М.М. Сперанский подал императору мысль отдать братьев учиться в новооснованный Царскосельский лицей. Эта идея Александру понравилась, но против нее ополчилась уже Мария Федоровна. В итоге ограничились домашними занятиями, к которым привлекли известных университетских профессоров: экономиста А. К. Шторха, правоведов В. Г. Кукольника и М. А. Балугьянского, историка Ф. П.Аделунга и др. Одновременно от братьев были удалены их детские друзья и прежние воспитатели. Вместо них пришли новые – Саврасов и Глинка, которые быстро завоевали доверие и дружбу великих князей. Увеличились учебные часы и предметы. Теперь им преподавали историю философии, латинский и древнегреческий языки, политэкономию, русскую и всеобщую историю, право, а также тригонометрию, механику, гидродинамику, фортификацию, артиллерийское дело, тактику. С этого времени, помимо
отчетов воспитателей, Мария Федоровна получала собственноручные отчеты сыновей на русском языке.

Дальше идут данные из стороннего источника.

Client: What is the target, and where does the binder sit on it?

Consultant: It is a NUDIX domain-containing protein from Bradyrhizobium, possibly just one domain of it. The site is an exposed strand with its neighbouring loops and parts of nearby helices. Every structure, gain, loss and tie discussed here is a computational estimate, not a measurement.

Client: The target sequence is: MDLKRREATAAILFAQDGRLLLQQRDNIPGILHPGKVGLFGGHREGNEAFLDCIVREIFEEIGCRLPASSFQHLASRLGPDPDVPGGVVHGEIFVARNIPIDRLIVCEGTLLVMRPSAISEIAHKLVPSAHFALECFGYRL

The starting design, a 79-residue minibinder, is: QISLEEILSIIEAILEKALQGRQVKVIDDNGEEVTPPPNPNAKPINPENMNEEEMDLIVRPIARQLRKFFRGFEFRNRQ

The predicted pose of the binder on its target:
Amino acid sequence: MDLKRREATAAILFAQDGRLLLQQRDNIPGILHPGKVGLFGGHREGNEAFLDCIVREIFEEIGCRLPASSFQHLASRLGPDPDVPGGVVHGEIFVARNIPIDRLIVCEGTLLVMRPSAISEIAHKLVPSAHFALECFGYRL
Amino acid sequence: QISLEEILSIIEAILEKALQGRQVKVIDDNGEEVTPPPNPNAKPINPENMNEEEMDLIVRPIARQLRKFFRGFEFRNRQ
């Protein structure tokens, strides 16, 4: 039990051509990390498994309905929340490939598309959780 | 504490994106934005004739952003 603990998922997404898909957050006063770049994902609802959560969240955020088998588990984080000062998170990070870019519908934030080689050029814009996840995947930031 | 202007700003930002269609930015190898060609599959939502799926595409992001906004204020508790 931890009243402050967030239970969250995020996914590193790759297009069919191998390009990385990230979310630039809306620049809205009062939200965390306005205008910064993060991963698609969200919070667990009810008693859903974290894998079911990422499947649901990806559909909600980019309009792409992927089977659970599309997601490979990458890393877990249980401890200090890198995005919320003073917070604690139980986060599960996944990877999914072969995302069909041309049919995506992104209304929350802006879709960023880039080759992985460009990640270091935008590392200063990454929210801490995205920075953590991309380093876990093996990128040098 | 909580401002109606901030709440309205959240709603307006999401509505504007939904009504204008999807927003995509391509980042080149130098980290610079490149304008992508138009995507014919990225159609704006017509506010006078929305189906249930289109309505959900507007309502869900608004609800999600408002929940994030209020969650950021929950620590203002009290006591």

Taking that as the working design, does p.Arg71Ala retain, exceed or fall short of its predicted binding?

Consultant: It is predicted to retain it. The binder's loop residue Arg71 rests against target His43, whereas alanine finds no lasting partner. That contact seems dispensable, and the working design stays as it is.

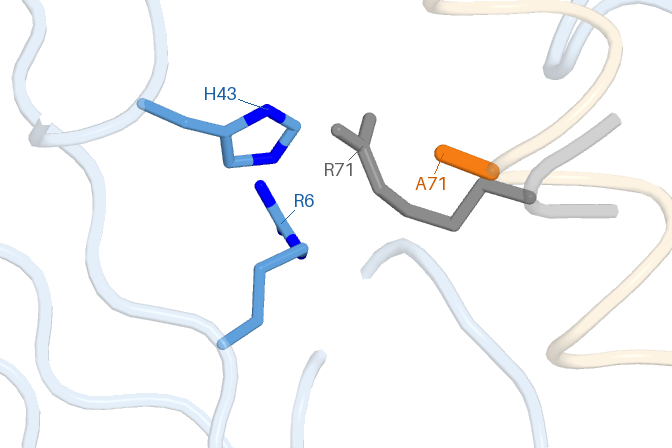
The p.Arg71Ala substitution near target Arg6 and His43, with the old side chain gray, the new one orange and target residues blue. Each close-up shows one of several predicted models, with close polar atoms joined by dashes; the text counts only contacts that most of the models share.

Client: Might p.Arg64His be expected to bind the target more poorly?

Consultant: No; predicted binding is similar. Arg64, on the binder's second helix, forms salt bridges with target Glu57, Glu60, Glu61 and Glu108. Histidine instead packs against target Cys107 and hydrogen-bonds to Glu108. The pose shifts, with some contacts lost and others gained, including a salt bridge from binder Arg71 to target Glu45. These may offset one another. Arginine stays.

«Успехов я не оказывал, – вспоминал Николай, – за что строго был наказываем, хотя уже не телесно. Математика, потом артиллерия и в особенности инженерная наука и тактика привлекали меня исключительно; успехи по сей части оказывал я особенные, и тогда я получил охоту служить по инженерной части».
К гуманитарным дисциплинам будущий император никакого интереса не выказывал. Виною тому, возможно, были его наставники, слишком сухо и педантично подающие свои предметы. Если с историей у Николая Павловича отношения в общем сложились и впоследствии он знал ее неплохо, то относительно других дисциплин он так и остался в убеждении, что нормальный человек всерьез этим заниматься не может: качество, не совсем полезное для монарха.
«Не надо слишком долго останавливаться на отвлеченных предметах, – писал он впоследствии, – которые потом или забываются, или не находят никакого приложения в практике. Я помню, как нас мучили над этим два человека, очень добрые, может статься, и очень умные, но оба несноснейшие педанты: покойные Балугьянский и Кукольник. Один толковал нам на смеси всех языков, из которых не знал хорошо ни одного, о римских, немецких и бог весть еще каких законах; другой – что-то о мнимом „естественном“ праве. В прибавку к ним являлся еще Шторх со своими усыпительными лекциями о политической экономии, которые читал нам по своей печатной французской книжке, ничем не разнообразя этой монотонии. И что ж выходило? На уроках этих господ мы или дремали, или рисовали какой-нибудь вздор, иногда собственные их карикатурные портреты, а потом к экзаменам выучивали кое-что в долбяжку, без плода и пользы для будущего».